▶ Exercise input
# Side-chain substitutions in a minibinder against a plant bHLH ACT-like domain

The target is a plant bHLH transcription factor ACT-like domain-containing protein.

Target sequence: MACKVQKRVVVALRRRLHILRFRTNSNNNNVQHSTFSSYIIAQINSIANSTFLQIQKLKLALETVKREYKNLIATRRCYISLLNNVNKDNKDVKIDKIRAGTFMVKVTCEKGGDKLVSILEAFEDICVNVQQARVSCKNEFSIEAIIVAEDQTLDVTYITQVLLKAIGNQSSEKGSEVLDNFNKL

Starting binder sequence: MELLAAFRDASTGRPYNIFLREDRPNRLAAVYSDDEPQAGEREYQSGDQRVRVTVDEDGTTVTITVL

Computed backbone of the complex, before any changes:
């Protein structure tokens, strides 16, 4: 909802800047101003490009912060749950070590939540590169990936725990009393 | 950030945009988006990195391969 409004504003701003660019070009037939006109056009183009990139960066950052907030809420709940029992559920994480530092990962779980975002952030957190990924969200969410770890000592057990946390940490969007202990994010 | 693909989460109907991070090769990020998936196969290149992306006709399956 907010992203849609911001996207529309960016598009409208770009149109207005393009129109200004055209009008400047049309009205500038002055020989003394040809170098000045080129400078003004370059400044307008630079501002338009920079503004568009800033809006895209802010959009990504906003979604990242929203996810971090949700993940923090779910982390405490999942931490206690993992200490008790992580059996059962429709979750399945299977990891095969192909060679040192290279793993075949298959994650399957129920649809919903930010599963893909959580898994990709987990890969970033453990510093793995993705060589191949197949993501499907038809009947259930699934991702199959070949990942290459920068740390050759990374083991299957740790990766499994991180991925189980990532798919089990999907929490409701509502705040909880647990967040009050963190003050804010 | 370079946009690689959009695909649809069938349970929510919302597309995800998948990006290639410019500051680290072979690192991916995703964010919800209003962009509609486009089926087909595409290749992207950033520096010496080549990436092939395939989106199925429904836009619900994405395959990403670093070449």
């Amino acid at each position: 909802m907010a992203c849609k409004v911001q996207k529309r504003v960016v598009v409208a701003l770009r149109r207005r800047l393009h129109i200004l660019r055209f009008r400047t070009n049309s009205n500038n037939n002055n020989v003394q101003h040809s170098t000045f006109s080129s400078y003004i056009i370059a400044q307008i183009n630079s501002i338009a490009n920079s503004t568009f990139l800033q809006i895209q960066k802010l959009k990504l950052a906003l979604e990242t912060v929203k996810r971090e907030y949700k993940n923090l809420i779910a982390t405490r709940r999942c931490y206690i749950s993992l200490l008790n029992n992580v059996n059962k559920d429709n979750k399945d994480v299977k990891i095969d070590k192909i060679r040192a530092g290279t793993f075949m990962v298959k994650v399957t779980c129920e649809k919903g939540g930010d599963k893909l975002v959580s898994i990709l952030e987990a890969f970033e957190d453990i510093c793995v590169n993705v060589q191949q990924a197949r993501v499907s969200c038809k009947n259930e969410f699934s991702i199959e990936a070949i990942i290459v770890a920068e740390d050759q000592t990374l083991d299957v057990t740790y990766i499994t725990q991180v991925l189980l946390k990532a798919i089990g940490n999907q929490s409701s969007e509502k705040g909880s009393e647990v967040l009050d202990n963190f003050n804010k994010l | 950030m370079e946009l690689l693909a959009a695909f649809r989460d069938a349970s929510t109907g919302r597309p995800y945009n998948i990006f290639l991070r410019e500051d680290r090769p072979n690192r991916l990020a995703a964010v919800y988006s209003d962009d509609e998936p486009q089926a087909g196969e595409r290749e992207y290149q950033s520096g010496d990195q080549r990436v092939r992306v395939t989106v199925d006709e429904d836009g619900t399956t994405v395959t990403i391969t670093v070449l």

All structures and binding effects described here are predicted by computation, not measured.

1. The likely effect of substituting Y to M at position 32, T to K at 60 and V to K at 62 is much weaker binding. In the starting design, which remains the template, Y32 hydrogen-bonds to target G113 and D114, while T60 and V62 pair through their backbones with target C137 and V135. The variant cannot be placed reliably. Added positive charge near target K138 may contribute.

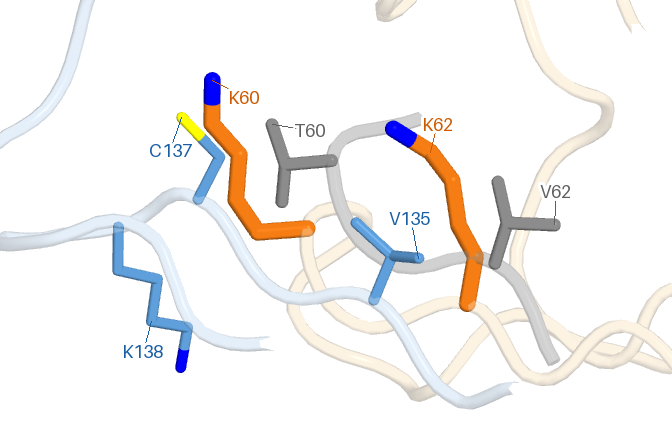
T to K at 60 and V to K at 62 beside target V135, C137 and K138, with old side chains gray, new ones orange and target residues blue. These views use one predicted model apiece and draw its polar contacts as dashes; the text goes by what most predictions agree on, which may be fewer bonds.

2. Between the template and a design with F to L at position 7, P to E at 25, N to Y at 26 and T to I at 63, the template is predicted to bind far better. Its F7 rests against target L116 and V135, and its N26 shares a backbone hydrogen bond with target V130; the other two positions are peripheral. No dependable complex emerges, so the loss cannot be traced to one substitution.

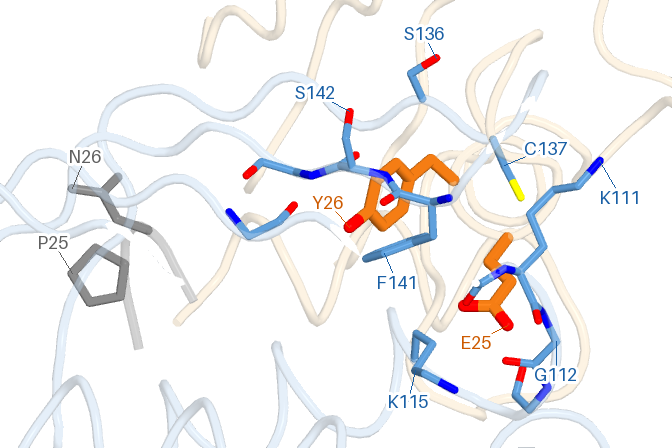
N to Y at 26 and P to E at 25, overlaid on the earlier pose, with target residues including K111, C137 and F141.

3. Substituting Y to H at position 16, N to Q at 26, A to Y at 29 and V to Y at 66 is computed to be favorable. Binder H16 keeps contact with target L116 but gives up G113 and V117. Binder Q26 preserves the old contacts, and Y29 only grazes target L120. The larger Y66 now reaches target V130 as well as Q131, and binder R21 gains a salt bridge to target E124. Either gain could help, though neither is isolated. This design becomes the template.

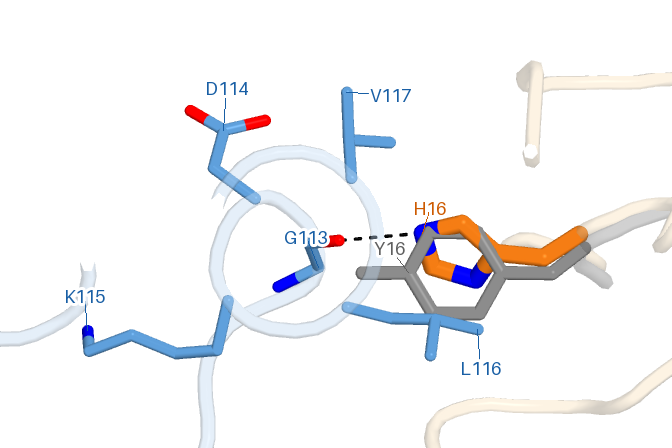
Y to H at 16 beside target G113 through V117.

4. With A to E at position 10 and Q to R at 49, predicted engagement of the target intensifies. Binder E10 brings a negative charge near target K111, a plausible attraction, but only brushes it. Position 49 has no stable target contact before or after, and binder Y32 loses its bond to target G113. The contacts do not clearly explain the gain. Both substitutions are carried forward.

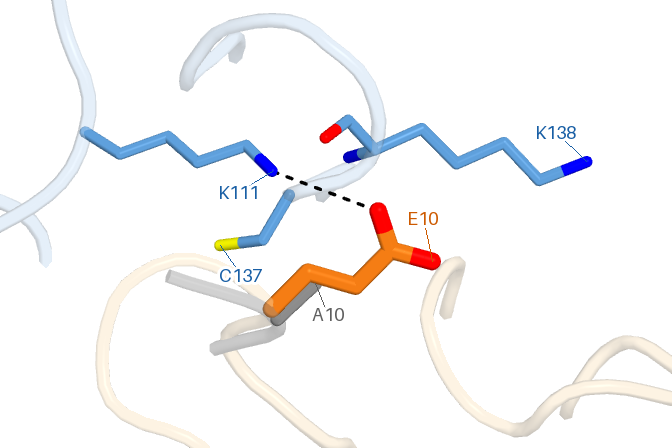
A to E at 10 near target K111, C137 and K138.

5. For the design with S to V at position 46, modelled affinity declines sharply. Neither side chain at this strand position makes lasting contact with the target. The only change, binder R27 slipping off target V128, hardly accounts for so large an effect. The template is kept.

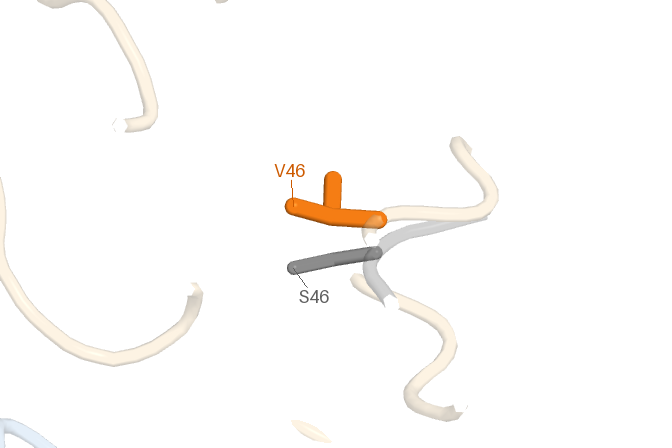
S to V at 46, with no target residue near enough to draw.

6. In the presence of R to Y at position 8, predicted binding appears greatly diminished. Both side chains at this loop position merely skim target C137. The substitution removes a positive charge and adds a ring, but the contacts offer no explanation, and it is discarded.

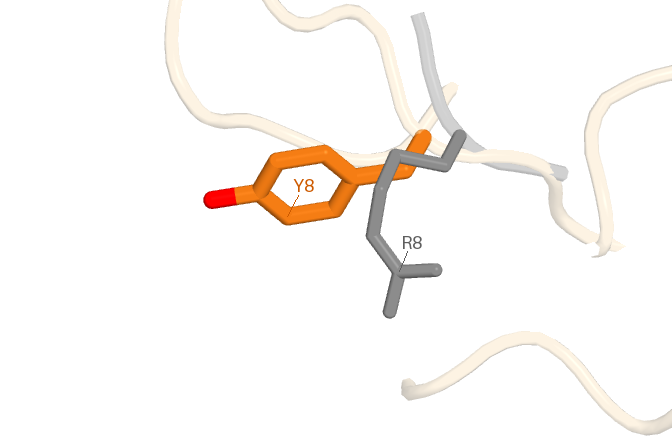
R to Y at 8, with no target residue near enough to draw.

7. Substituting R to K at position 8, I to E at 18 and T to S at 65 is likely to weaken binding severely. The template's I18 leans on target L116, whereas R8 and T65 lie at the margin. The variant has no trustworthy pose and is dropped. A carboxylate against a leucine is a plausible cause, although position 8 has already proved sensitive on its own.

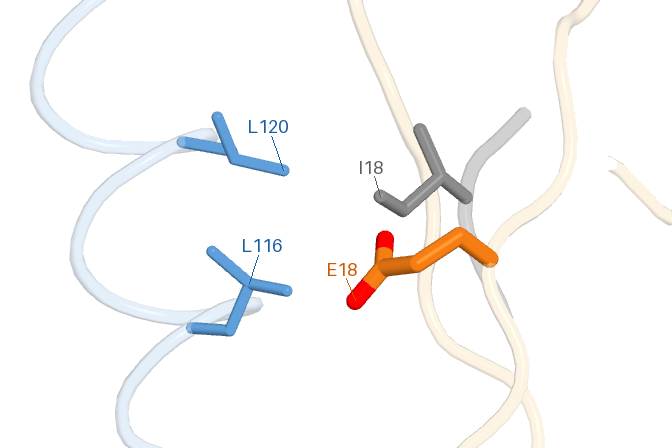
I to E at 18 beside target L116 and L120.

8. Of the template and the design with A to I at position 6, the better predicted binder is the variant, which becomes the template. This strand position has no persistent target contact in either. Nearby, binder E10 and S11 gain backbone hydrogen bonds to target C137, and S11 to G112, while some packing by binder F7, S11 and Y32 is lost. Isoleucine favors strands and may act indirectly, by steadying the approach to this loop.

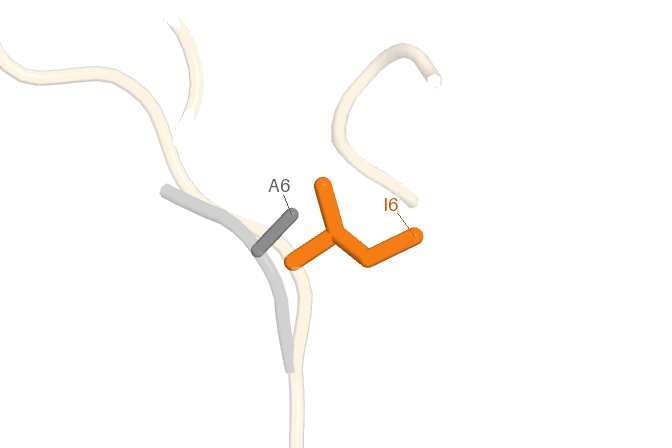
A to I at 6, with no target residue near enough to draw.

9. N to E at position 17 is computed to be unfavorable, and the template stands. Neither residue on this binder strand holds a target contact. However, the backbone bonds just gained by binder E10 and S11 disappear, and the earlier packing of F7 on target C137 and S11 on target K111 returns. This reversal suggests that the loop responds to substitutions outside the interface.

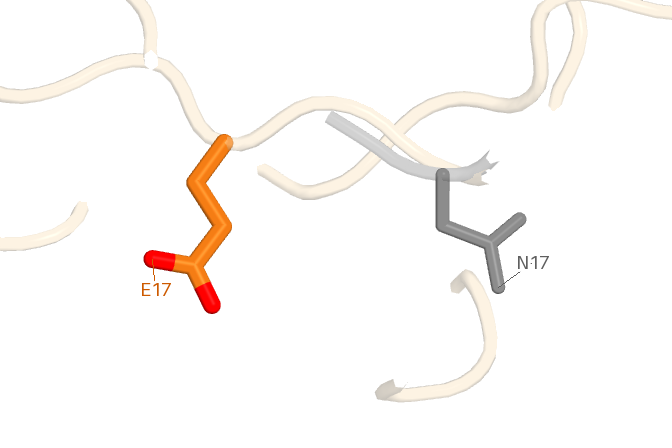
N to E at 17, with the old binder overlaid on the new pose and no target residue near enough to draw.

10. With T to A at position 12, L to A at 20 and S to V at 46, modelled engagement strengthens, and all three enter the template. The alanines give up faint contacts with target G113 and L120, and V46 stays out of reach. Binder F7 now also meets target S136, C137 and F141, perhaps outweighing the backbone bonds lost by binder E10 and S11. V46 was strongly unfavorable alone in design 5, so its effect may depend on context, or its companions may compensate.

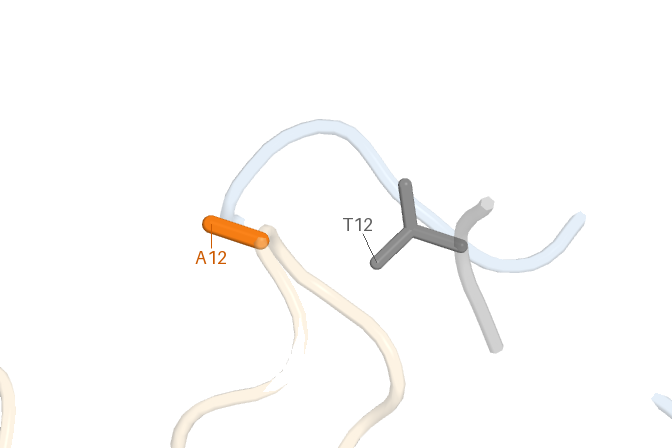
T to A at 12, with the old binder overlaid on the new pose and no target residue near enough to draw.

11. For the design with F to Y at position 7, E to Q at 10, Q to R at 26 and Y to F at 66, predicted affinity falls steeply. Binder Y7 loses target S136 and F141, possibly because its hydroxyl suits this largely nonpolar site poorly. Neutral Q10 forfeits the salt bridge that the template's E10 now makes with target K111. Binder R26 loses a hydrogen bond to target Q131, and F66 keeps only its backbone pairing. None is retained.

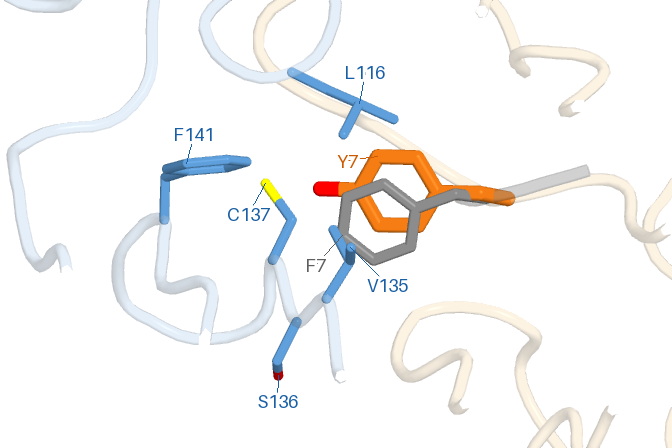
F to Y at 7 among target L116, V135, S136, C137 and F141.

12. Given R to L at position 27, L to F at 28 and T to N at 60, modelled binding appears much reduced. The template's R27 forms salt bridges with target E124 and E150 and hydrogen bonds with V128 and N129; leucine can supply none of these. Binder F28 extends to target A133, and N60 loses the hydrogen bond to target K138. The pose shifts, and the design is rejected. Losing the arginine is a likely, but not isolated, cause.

▶ What is required
From the data above, output only the lines between the line containing "The target is" and the line containing "Computed backbone of", inclusive, exactly as written.

▶ Solution
The target is a plant bHLH transcription factor ACT-like domain-containing protein.

Target sequence: MACKVQKRVVVALRRRLHILRFRTNSNNNNVQHSTFSSYIIAQINSIANSTFLQIQKLKLALETVKREYKNLIATRRCYISLLNNVNKDNKDVKIDKIRAGTFMVKVTCEKGGDKLVSILEAFEDICVNVQQARVSCKNEFSIEAIIVAEDQTLDVTYITQVLLKAIGNQSSEKGSEVLDNFNKL

Starting binder sequence: MELLAAFRDASTGRPYNIFLREDRPNRLAAVYSDDEPQAGEREYQSGDQRVRVTVDEDGTTVTITVL

Computed backbone of the complex, before any changes:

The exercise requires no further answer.